With the stakes of this election so high, the Democrats cannot risk to run a campaign that abandons the progressive wing of the party. It is worth mentioning that Biden avoids adopting popular ideas from the left because the donor class, which funds his campaign, is vehemently opposed to any of the ideas that come from the Bernie-wing of the party. These working-class issues could completely guarantee an election victory for Biden. A May 2020 poll from the Kaiser Family Foundation found that 78% of Democrats and 61% of independent voters favor Medicare for All. Another poll from The Hill-HarrisX conducted in late July found that 67% of Americans support providing Medicare to every citizen, with 87% of Democrats and 69% of independents supporting the measure. If Joe Biden came out in support of universal healthcare, the election would be over. Americans need a sense of stability and clear policy vision for the future during a time of so much uncertainty. A return to “normalcy” will not put food on the table for working people and BIPOC who have been disproportionately affected by the COVID-19 pandemic. One demographic in particular, Latinx voters, are especially receptive to concrete policy goals. The Bernie campaign shattered records with Latino voters in all of the early primary states and in California because his voter outreach to this community was centered around policy. People of color are understandably much more skeptical of politicians who seek out their votes every few years, only to deliver nothing that substantively impacts their communities. By pursuing a policy-centered approach, the Biden campaign can secure a large enough coalition to not only beat Trump, but to beat him in a landslide, which is necessary given that Trump has refused to endorse the peaceful transition of power.

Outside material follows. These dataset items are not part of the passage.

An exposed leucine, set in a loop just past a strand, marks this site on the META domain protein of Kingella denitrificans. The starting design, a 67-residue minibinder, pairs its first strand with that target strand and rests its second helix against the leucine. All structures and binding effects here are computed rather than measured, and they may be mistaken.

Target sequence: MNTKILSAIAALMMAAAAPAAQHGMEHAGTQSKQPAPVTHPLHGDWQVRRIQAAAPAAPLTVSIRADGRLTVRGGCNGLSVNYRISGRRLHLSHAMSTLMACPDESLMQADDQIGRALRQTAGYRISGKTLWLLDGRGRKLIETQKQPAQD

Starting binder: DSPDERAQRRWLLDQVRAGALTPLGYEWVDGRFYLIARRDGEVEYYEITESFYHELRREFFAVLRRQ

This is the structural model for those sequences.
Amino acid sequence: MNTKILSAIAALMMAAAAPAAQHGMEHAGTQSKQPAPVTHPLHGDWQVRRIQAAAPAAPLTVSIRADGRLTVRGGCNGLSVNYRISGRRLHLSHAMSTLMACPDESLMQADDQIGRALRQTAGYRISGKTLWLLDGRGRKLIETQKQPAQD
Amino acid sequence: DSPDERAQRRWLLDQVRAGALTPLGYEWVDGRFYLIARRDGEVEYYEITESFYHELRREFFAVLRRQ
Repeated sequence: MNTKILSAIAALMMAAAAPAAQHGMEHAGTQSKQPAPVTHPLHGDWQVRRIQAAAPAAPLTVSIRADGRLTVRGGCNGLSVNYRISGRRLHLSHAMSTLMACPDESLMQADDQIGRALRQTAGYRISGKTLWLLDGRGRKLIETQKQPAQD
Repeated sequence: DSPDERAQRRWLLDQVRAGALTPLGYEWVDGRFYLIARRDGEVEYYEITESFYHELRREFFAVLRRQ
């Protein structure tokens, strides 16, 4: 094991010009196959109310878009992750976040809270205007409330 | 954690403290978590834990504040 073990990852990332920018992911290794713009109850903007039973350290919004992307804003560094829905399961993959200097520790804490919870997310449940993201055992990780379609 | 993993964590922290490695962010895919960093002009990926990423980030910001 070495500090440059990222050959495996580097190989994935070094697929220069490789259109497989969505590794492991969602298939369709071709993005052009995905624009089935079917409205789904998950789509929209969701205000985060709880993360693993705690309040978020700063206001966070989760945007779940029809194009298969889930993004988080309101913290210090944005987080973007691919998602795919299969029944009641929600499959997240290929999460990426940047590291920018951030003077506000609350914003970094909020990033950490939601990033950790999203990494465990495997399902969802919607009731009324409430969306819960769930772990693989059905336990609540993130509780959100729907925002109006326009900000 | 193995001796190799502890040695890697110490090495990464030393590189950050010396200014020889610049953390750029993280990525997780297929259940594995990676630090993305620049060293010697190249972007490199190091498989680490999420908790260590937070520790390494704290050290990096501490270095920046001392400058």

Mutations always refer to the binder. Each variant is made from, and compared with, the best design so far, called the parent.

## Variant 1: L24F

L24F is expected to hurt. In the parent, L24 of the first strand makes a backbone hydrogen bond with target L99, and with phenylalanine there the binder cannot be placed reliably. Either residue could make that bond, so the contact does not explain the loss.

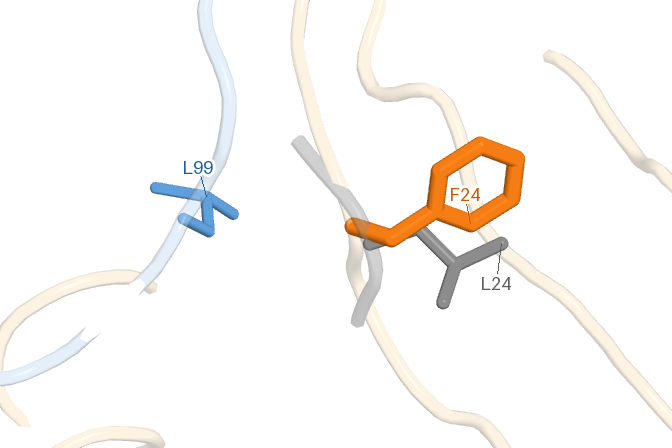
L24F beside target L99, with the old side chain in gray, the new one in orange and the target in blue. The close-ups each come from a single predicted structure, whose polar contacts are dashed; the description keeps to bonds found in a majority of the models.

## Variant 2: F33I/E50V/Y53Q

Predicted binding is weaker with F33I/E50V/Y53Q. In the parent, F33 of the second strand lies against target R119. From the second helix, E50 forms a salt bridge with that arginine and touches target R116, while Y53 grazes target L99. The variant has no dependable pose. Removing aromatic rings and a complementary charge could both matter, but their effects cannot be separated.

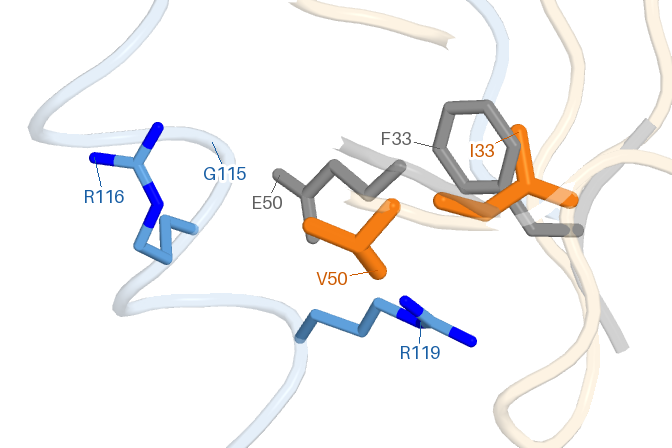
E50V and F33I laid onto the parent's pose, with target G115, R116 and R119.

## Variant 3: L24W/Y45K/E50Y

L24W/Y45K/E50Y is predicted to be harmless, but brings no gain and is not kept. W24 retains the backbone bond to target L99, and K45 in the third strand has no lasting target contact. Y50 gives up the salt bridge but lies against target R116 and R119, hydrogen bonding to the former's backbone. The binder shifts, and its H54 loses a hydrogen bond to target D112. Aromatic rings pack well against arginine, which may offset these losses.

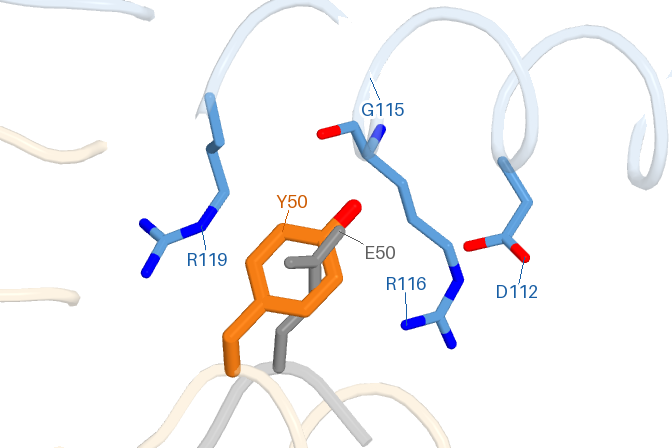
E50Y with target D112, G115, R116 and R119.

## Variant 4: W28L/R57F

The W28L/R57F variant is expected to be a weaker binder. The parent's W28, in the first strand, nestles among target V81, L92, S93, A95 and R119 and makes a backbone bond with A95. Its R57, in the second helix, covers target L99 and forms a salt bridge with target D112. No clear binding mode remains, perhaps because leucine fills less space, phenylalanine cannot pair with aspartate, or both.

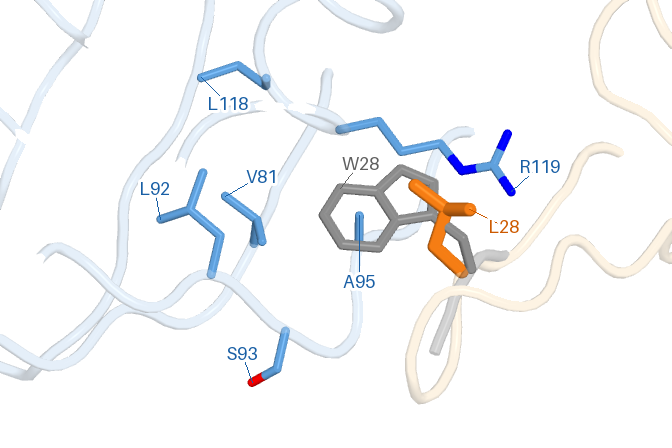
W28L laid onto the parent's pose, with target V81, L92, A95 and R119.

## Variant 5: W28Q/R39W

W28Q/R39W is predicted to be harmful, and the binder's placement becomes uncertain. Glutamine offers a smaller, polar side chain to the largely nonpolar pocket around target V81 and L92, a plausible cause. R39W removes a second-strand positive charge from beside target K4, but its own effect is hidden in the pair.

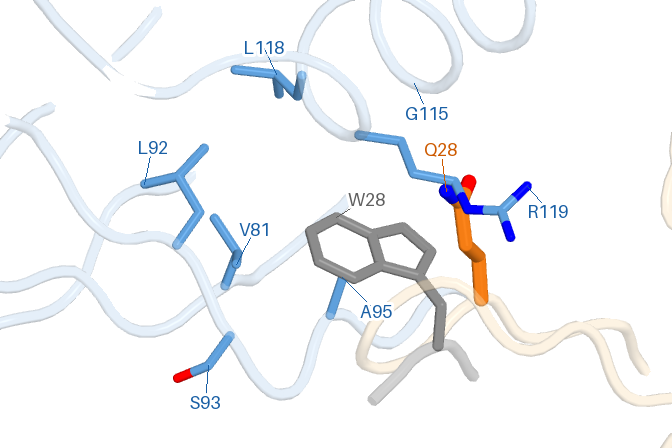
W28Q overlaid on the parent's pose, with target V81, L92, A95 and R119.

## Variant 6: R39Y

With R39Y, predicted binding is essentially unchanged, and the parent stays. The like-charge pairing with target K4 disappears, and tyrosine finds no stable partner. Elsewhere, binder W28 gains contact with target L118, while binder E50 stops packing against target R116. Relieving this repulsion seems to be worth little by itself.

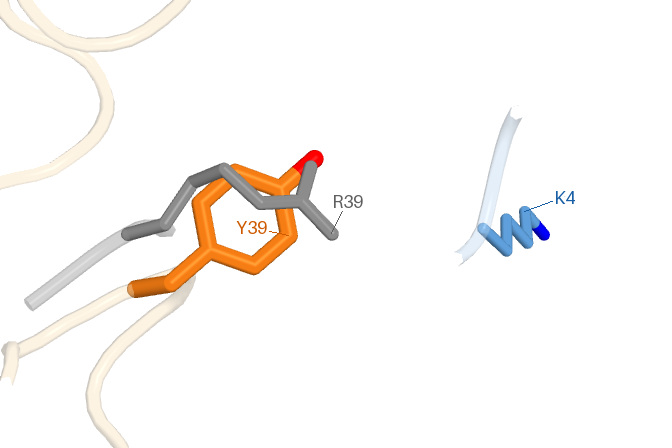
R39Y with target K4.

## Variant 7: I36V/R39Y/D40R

It’s not easy to advocate for bold leftist ideas when many leaders on the left such as Bernie Sanders, AOC, Ilhan Omar, and others have essentially demonstrated that their vote is going to Biden no matter what. By conceding that the other side is so reprehensible that progressives are forced to vote blue, the left loses all of its political leverage in demanding better from Democratic leadership. We are doomed to fall into another election cycle of the lesser of two evils unless there is a massive paradigm shift within the Democratic party. The Democrats must realize that by failing to address the root causes that led to Trump in the first place, we are bound to see the rise of another Trump-like figure. When the 2024 presidential election arrives, the left must make it clear that its voters will not vote for the Democratic Party unless offered a clear policy agenda that benefits the working class. Voting is the only form of leverage that the working class has, and progressives cannot simply hand Democrats power and expect they do the left’s bidding. The left needs something to vote for, not something to vote against.